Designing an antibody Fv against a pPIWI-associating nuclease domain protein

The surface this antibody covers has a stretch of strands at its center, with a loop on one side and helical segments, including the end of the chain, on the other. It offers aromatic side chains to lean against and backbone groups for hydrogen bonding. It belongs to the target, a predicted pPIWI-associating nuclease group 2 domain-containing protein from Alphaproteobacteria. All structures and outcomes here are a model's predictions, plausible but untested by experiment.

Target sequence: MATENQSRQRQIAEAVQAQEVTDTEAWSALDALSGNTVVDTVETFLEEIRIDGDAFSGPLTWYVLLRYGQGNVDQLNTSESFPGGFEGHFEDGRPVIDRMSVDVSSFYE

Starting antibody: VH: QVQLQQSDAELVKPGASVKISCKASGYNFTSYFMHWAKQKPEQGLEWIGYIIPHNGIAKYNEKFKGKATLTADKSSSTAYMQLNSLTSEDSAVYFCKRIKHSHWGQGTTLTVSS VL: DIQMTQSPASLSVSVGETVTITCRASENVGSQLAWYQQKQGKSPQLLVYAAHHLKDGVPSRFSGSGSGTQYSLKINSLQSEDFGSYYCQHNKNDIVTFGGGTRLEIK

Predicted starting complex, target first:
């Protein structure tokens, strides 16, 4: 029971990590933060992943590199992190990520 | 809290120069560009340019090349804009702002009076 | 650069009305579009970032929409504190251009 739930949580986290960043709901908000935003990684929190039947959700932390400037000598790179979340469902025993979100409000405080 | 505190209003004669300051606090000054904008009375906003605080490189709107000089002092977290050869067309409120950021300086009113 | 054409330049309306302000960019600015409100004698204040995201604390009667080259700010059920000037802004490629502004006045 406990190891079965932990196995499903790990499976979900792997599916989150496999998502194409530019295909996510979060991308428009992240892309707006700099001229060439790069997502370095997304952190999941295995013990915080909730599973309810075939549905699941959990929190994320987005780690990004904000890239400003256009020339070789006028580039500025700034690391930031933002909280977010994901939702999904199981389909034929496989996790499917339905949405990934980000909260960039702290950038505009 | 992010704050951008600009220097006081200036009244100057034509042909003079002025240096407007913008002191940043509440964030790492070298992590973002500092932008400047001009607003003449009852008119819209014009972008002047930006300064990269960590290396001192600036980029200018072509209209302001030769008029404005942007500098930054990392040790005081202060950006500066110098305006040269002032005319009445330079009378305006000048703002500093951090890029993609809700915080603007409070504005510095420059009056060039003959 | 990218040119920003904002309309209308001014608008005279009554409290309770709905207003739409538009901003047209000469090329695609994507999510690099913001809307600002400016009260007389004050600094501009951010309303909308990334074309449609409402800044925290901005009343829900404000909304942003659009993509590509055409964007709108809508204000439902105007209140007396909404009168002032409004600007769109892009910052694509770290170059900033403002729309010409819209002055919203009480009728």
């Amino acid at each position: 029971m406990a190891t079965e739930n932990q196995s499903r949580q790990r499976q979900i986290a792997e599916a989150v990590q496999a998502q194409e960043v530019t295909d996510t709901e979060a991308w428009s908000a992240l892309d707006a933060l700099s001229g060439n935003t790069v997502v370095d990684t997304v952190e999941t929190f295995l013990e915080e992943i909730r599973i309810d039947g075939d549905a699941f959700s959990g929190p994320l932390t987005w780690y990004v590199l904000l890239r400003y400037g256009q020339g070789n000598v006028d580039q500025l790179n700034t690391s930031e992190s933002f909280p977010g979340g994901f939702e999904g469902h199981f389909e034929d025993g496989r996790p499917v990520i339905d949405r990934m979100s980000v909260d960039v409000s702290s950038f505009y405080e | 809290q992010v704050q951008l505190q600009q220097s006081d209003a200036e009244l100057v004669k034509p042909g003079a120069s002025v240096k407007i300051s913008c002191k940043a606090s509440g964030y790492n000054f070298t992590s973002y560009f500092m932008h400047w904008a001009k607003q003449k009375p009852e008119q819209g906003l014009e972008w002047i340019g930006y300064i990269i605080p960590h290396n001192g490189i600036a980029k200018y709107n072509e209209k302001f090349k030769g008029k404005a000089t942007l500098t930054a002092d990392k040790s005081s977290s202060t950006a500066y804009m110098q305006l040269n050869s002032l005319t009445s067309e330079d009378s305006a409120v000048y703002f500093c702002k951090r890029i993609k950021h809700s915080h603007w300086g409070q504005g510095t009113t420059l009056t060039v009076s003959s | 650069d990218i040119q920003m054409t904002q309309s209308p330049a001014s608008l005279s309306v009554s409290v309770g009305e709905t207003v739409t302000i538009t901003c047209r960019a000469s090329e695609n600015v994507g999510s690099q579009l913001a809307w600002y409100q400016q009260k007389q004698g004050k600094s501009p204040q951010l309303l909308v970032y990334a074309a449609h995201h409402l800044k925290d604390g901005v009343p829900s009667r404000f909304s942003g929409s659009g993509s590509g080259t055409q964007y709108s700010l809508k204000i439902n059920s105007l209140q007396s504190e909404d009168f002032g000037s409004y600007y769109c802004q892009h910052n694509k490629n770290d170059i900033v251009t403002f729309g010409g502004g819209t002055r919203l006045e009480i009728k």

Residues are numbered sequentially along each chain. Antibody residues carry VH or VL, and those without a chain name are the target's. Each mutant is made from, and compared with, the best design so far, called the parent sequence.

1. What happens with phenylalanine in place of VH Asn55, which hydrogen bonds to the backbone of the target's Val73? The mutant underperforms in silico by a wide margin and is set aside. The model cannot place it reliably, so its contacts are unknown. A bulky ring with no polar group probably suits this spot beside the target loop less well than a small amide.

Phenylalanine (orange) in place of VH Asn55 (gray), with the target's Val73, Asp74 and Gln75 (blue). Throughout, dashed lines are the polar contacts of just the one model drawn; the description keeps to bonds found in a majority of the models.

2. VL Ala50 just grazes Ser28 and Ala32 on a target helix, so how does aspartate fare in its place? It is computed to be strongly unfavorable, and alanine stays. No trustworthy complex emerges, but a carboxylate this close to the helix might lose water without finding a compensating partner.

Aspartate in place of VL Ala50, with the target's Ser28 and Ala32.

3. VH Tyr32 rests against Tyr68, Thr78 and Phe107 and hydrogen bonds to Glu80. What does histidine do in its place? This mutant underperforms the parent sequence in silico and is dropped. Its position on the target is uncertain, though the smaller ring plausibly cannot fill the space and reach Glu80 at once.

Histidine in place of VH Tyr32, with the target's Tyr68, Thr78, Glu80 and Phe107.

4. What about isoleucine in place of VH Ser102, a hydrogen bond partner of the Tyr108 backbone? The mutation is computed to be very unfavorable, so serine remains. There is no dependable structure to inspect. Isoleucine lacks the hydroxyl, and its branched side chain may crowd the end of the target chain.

* Work required
Set the whole listing down again so that it matches the original exactly.

* Final answer
Designing an antibody Fv against a pPIWI-associating nuclease domain protein

The surface this antibody covers has a stretch of strands at its center, with a loop on one side and helical segments, including the end of the chain, on the other. It offers aromatic side chains to lean against and backbone groups for hydrogen bonding. It belongs to the target, a predicted pPIWI-associating nuclease group 2 domain-containing protein from Alphaproteobacteria. All structures and outcomes here are a model's predictions, plausible but untested by experiment.

Target sequence: MATENQSRQRQIAEAVQAQEVTDTEAWSALDALSGNTVVDTVETFLEEIRIDGDAFSGPLTWYVLLRYGQGNVDQLNTSESFPGGFEGHFEDGRPVIDRMSVDVSSFYE

Starting antibody: VH: QVQLQQSDAELVKPGASVKISCKASGYNFTSYFMHWAKQKPEQGLEWIGYIIPHNGIAKYNEKFKGKATLTADKSSSTAYMQLNSLTSEDSAVYFCKRIKHSHWGQGTTLTVSS VL: DIQMTQSPASLSVSVGETVTITCRASENVGSQLAWYQQKQGKSPQLLVYAAHHLKDGVPSRFSGSGSGTQYSLKINSLQSEDFGSYYCQHNKNDIVTFGGGTRLEIK

Predicted starting complex, target first:
């Protein structure tokens, strides 16, 4: 029971990590933060992943590199992190990520 | 809290120069560009340019090349804009702002009076 | 650069009305579009970032929409504190251009 739930949580986290960043709901908000935003990684929190039947959700932390400037000598790179979340469902025993979100409000405080 | 505190209003004669300051606090000054904008009375906003605080490189709107000089002092977290050869067309409120950021300086009113 | 054409330049309306302000960019600015409100004698204040995201604390009667080259700010059920000037802004490629502004006045 406990190891079965932990196995499903790990499976979900792997599916989150496999998502194409530019295909996510979060991308428009992240892309707006700099001229060439790069997502370095997304952190999941295995013990915080909730599973309810075939549905699941959990929190994320987005780690990004904000890239400003256009020339070789006028580039500025700034690391930031933002909280977010994901939702999904199981389909034929496989996790499917339905949405990934980000909260960039702290950038505009 | 992010704050951008600009220097006081200036009244100057034509042909003079002025240096407007913008002191940043509440964030790492070298992590973002500092932008400047001009607003003449009852008119819209014009972008002047930006300064990269960590290396001192600036980029200018072509209209302001030769008029404005942007500098930054990392040790005081202060950006500066110098305006040269002032005319009445330079009378305006000048703002500093951090890029993609809700915080603007409070504005510095420059009056060039003959 | 990218040119920003904002309309209308001014608008005279009554409290309770709905207003739409538009901003047209000469090329695609994507999510690099913001809307600002400016009260007389004050600094501009951010309303909308990334074309449609409402800044925290901005009343829900404000909304942003659009993509590509055409964007709108809508204000439902105007209140007396909404009168002032409004600007769109892009910052694509770290170059900033403002729309010409819209002055919203009480009728």
């Amino acid at each position: 029971m406990a190891t079965e739930n932990q196995s499903r949580q790990r499976q979900i986290a792997e599916a989150v990590q496999a998502q194409e960043v530019t295909d996510t709901e979060a991308w428009s908000a992240l892309d707006a933060l700099s001229g060439n935003t790069v997502v370095d990684t997304v952190e999941t929190f295995l013990e915080e992943i909730r599973i309810d039947g075939d549905a699941f959700s959990g929190p994320l932390t987005w780690y990004v590199l904000l890239r400003y400037g256009q020339g070789n000598v006028d580039q500025l790179n700034t690391s930031e992190s933002f909280p977010g979340g994901f939702e999904g469902h199981f389909e034929d025993g496989r996790p499917v990520i339905d949405r990934m979100s980000v909260d960039v409000s702290s950038f505009y405080e | 809290q992010v704050q951008l505190q600009q220097s006081d209003a200036e009244l100057v004669k034509p042909g003079a120069s002025v240096k407007i300051s913008c002191k940043a606090s509440g964030y790492n000054f070298t992590s973002y560009f500092m932008h400047w904008a001009k607003q003449k009375p009852e008119q819209g906003l014009e972008w002047i340019g930006y300064i990269i605080p960590h290396n001192g490189i600036a980029k200018y709107n072509e209209k302001f090349k030769g008029k404005a000089t942007l500098t930054a002092d990392k040790s005081s977290s202060t950006a500066y804009m110098q305006l040269n050869s002032l005319t009445s067309e330079d009378s305006a409120v000048y703002f500093c702002k951090r890029i993609k950021h809700s915080h603007w300086g409070q504005g510095t009113t420059l009056t060039v009076s003959s | 650069d990218i040119q920003m054409t904002q309309s209308p330049a001014s608008l005279s309306v009554s409290v309770g009305e709905t207003v739409t302000i538009t901003c047209r960019a000469s090329e695609n600015v994507g999510s690099q579009l913001a809307w600002y409100q400016q009260k007389q004698g004050k600094s501009p204040q951010l309303l909308v970032y990334a074309a449609h995201h409402l800044k925290d604390g901005v009343p829900s009667r404000f909304s942003g929409s659009g993509s590509g080259t055409q964007y709108s700010l809508k204000i439902n059920s105007l209140q007396s504190e909404d009168f002032g000037s409004y600007y769109c802004q892009h910052n694509k490629n770290d170059i900033v251009t403002f729309g010409g502004g819209t002055r919203l006045e009480i009728k």

Residues are numbered sequentially along each chain. Antibody residues carry VH or VL, and those without a chain name are the target's. Each mutant is made from, and compared with, the best design so far, called the parent sequence.

1. What happens with phenylalanine in place of VH Asn55, which hydrogen bonds to the backbone of the target's Val73? The mutant underperforms in silico by a wide margin and is set aside. The model cannot place it reliably, so its contacts are unknown. A bulky ring with no polar group probably suits this spot beside the target loop less well than a small amide.

Phenylalanine (orange) in place of VH Asn55 (gray), with the target's Val73, Asp74 and Gln75 (blue). Throughout, dashed lines are the polar contacts of just the one model drawn; the description keeps to bonds found in a majority of the models.

2. VL Ala50 just grazes Ser28 and Ala32 on a target helix, so how does aspartate fare in its place? It is computed to be strongly unfavorable, and alanine stays. No trustworthy complex emerges, but a carboxylate this close to the helix might lose water without finding a compensating partner.

Aspartate in place of VL Ala50, with the target's Ser28 and Ala32.

3. VH Tyr32 rests against Tyr68, Thr78 and Phe107 and hydrogen bonds to Glu80. What does histidine do in its place? This mutant underperforms the parent sequence in silico and is dropped. Its position on the target is uncertain, though the smaller ring plausibly cannot fill the space and reach Glu80 at once.

Histidine in place of VH Tyr32, with the target's Tyr68, Thr78, Glu80 and Phe107.

4. What about isoleucine in place of VH Ser102, a hydrogen bond partner of the Tyr108 backbone? The mutation is computed to be very unfavorable, so serine remains. There is no dependable structure to inspect. Isoleucine lacks the hydroxyl, and its branched side chain may crowd the end of the target chain.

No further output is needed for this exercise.